Step 2: Sign of $$f'(x)$$ in each interval
We test one value from each of the four regions determined by $$x=-3,0,3$$.

For $$x\lt -3$$, take $$x=-4$$:
$$f'(-4)=\frac{1}{3}-\frac{3}{16}\approx 0.145\gt 0,$$ so $$f'(x)\gt 0$$ in $$(-\infty,-3)$$ ⇒ increasing.

For $$-3\lt x\lt 0$$, take $$x=-1$$:
$$f'(-1)=\frac{1}{3}-3=-\frac{8}{3}\lt 0,$$ so $$f'(x)\lt 0$$ in $$(-3,0)$$ ⇒ decreasing.
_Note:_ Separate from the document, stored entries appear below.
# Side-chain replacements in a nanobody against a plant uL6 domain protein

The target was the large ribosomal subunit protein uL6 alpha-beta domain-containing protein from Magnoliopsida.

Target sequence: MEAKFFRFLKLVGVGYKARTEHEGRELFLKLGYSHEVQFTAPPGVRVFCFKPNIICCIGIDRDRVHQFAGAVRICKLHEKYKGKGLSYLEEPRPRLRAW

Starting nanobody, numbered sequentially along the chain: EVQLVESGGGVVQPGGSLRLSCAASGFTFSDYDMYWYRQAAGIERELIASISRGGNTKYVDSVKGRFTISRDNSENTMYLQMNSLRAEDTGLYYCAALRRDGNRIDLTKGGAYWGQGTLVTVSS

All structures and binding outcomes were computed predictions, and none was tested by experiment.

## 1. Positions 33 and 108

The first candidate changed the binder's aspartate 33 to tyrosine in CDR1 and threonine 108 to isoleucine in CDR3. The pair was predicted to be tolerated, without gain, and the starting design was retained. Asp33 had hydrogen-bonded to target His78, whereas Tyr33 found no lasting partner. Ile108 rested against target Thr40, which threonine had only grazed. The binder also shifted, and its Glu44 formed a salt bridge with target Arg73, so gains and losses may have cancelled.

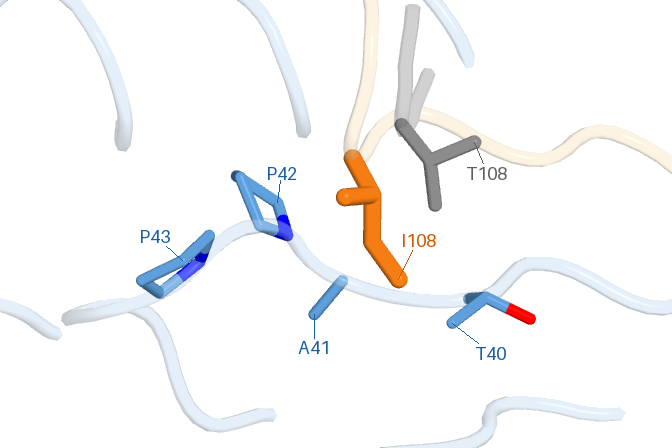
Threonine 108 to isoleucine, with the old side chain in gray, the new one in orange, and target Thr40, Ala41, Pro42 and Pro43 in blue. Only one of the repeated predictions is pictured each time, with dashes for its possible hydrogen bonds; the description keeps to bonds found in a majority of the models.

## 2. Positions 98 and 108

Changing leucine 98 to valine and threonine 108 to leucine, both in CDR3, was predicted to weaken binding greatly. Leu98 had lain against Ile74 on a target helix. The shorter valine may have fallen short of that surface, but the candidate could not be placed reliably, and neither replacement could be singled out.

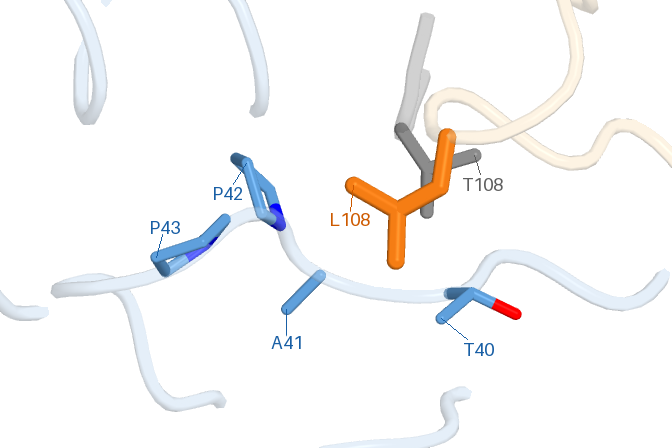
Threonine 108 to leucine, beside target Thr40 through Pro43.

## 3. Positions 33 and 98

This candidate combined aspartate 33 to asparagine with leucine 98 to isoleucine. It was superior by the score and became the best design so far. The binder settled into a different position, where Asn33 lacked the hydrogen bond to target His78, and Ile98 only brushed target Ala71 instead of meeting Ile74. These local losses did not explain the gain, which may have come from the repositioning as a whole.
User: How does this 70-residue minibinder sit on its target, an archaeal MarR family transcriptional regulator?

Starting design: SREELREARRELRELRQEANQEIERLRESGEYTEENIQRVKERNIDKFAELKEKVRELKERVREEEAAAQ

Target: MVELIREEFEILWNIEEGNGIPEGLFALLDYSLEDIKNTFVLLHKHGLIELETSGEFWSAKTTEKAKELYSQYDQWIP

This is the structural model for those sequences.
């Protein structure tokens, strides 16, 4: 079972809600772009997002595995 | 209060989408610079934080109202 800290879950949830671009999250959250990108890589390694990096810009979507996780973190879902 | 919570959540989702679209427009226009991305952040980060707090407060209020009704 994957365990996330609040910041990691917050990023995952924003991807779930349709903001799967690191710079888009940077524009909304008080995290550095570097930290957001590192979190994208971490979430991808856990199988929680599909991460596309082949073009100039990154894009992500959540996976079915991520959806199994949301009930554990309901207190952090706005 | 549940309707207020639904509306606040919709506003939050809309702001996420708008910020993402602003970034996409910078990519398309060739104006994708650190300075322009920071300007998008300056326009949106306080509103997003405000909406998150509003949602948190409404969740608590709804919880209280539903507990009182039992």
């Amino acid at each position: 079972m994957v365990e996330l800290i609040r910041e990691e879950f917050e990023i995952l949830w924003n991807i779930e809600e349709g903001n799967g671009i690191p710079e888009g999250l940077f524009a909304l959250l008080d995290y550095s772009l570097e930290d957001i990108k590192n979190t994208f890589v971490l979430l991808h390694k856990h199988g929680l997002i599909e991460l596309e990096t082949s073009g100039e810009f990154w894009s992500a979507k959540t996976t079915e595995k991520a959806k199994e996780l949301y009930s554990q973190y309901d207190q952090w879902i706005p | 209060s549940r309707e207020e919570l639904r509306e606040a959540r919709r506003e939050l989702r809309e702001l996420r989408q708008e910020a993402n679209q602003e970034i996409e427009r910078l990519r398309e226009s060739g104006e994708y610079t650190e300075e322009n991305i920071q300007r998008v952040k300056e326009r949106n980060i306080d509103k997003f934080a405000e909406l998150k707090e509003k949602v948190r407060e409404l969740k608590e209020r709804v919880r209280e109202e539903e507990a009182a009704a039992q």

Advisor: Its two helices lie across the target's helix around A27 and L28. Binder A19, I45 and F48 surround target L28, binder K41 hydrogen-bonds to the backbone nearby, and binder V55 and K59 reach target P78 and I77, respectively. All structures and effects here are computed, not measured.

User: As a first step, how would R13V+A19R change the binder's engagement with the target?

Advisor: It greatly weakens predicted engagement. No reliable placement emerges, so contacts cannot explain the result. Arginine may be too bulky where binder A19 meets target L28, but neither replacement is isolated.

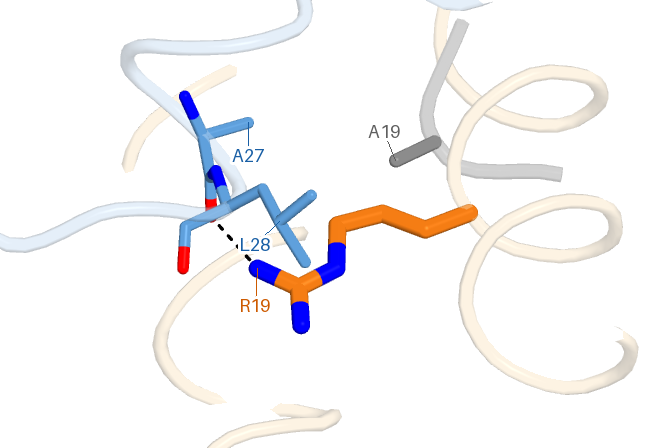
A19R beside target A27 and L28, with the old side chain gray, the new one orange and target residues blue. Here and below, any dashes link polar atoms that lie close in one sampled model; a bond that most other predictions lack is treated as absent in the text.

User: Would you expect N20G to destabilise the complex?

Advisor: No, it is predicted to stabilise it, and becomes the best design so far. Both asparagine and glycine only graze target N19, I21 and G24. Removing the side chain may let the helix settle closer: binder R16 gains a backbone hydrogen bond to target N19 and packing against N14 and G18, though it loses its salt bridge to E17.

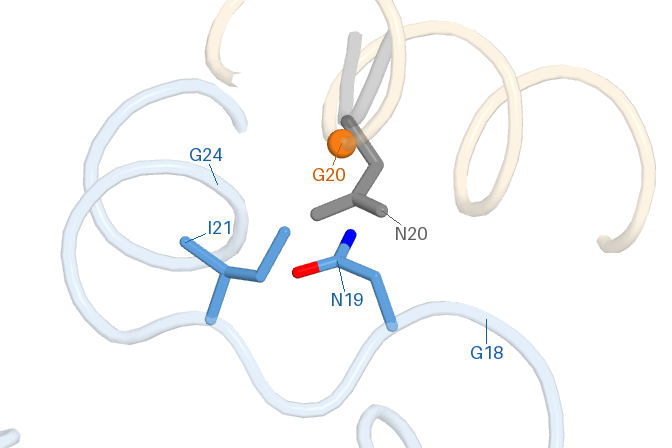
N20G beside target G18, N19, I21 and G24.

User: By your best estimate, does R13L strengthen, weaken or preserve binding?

For $$0\lt x\lt 3$$, take $$x=1$$:
$$f'(1)=\frac{1}{3}-3=-\frac{8}{3}\lt 0,$$ so $$f'(x)\lt 0$$ in $$(0,3)$$ ⇒ decreasing.

For $$x\gt 3$$, take $$x=4$$:
$$f'(4)=\frac{1}{3}-\frac{3}{16}\approx 0.146\gt 0,$$ so $$f'(x)\gt 0$$ in $$(3,\infty)$$ ⇒ increasing.

Step 3: Match the intervals with the symbols $$\alpha_i$$
From the sign chart, the intervals of monotonicity are
• Increasing: $$(-\infty,-3)$$ and $$(3,\infty)$$.
• Decreasing: $$(-3,0)$$ and $$(0,3)$$.

The problem states that
  • $$f(x)$$ is strictly increasing in $$(-\infty,\alpha_1)\cup(\alpha_2,\infty)$$,
  • $$f(x)$$ is strictly decreasing in $$(\alpha_3,\alpha_4)\cup(\alpha_4,\alpha_5)$$.

Comparing, we can assign
$$\alpha_1=-3,\qquad \alpha_2=3,$$
$$\alpha_3=-3,\qquad \alpha_4=0,\qquad \alpha_5=3.$$ (The same numerical value may occur for different indices; only the positions in the description matter.)

Step 4: Compute the required sum
$$\sum_{i=1}^{5}\alpha_i^{2} =\alpha_1^{2}+\alpha_2^{2}+\alpha_3^{2}+\alpha_4^{2}+\alpha_5^{2}$$ $$=(-3)^{2}+3^{2}+(-3)^{2}+0^{2}+3^{2}$$ $$=9+9+9+0+9$$ $$=36.$$

Answer: $$\sum_{i=1}^{5}\alpha_i^{2}=36$$, which corresponds to Option D.